In an interview with NBC News, Dalio warned that while the U.S. may be “very close to a recession,” the real issue is far deeper.

“We have something that’s much more profound — we have a breaking down of the monetary order,” he said, citing three drivers: Trump’s trade war, ballooning U.S. debt, and the rise of competing global powers.

“We are going to change the monetary order because we cannot spend the amounts of money [we need to],” he added.

Dalio expanded on his concerns in a social media post, urging policymakers to address America’s trade and debt imbalances through negotiation, particularly with China.

He pushed for a “win-win” deal that would strengthen the yuan and help stabilize global trade.
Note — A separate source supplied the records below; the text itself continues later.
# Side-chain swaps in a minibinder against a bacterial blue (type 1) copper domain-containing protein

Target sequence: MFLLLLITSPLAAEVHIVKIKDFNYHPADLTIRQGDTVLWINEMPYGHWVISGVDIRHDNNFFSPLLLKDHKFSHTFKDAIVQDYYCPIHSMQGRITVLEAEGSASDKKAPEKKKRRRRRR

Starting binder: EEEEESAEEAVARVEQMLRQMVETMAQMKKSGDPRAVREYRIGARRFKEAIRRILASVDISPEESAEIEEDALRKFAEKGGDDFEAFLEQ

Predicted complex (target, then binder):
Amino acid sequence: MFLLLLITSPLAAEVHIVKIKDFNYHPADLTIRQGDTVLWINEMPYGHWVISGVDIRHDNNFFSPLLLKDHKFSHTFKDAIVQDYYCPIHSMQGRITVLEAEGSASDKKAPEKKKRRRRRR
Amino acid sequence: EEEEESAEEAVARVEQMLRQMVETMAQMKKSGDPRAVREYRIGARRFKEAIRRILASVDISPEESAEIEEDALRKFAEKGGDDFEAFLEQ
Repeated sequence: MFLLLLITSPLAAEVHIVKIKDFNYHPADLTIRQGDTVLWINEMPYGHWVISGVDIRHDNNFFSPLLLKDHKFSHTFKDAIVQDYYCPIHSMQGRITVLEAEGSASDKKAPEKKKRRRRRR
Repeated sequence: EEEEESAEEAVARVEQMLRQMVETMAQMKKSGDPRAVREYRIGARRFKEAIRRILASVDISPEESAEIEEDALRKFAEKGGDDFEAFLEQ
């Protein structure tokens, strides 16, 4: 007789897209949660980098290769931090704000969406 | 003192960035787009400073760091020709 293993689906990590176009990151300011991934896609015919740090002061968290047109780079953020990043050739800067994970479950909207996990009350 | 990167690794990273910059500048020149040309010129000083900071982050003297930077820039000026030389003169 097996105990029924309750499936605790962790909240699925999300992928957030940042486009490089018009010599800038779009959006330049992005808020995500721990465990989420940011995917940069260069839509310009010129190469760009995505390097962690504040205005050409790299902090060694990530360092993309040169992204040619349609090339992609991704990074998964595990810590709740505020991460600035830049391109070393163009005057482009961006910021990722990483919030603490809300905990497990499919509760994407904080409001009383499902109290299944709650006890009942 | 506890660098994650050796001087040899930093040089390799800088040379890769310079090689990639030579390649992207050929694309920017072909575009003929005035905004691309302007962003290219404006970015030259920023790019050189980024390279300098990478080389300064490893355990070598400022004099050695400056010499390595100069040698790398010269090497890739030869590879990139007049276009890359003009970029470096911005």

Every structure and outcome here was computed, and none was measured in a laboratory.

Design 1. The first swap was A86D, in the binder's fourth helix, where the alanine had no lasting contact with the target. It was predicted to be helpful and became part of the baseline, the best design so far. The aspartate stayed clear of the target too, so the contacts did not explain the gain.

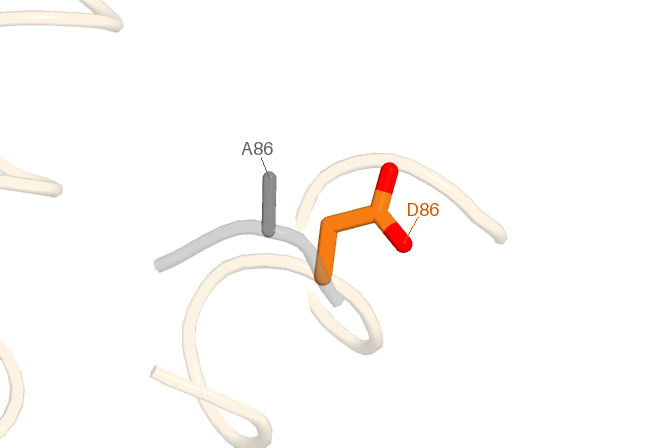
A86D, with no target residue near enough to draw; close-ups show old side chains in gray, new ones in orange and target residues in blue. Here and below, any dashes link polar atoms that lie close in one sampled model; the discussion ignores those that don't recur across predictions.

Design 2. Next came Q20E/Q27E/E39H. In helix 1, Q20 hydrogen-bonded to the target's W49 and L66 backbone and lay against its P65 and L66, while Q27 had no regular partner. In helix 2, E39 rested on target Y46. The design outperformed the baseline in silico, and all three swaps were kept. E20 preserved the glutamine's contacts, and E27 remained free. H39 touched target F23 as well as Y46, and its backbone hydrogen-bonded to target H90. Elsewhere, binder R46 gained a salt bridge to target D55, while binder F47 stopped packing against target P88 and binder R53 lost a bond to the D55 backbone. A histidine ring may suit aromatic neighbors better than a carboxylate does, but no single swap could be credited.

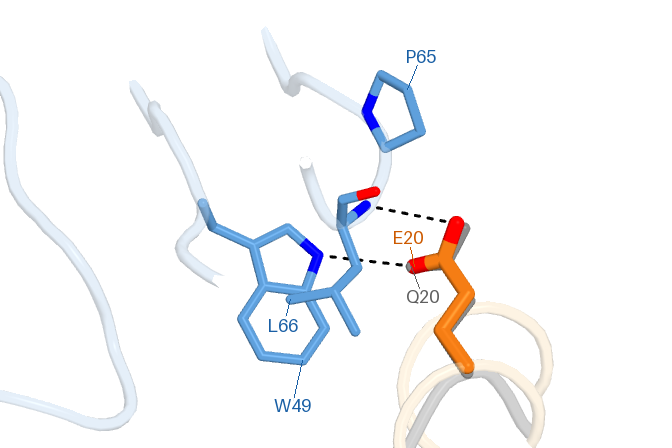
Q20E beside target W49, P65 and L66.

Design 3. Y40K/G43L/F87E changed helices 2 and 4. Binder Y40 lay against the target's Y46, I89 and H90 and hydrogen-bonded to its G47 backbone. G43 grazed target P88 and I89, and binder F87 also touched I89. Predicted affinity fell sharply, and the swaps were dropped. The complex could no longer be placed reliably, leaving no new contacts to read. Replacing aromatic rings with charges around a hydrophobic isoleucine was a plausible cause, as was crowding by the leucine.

On the domestic front, he argued Congress must cap the federal deficit at 3% of GDP.

Otherwise, he warned, “we’re going to have a supply-demand problem for debt at the same time as we have these other problems and the results of that will be worse than a normal recession.”

Faith in the U.S. is cracking

As Washington struggles to regain control of its fiscal and trade agendas, global markets are flashing red.

Foreign investors are unloading U.S. Treasurys at the fastest pace in years, a move that’s rattling confidence in America’s long-held safe haven status.

The 10-year Treasury yield surged nearly 50 basis points last week, its sharpest weekly jump since November 2001. Meanwhile, the dollar dropped almost 3% against a basket of major currencies.

“The fear is the U.S. is losing its standing as the safe haven,” said George Cipolloni, a fund manager at Penn Mutual Asset Management. “Our bond market is the biggest and most stable in the world, but when you add instability, bad things can happen.”

That bond market chaos may be what forced Trump to walk back last week’s tariff threats.

“When the bond market collapsed, [Trump’s] whole narrative collapsed,” said Marko Kolanovic, the former chief market strategist at JPMorgan.

Spencer Hakimian, founder of Tolou Capital Management, believes the line in the sand is clear: if the 10-year yield hits 5%, that’s “Trump’s capitulation point,” the threshold that will force him to retreat from the trade war entirely.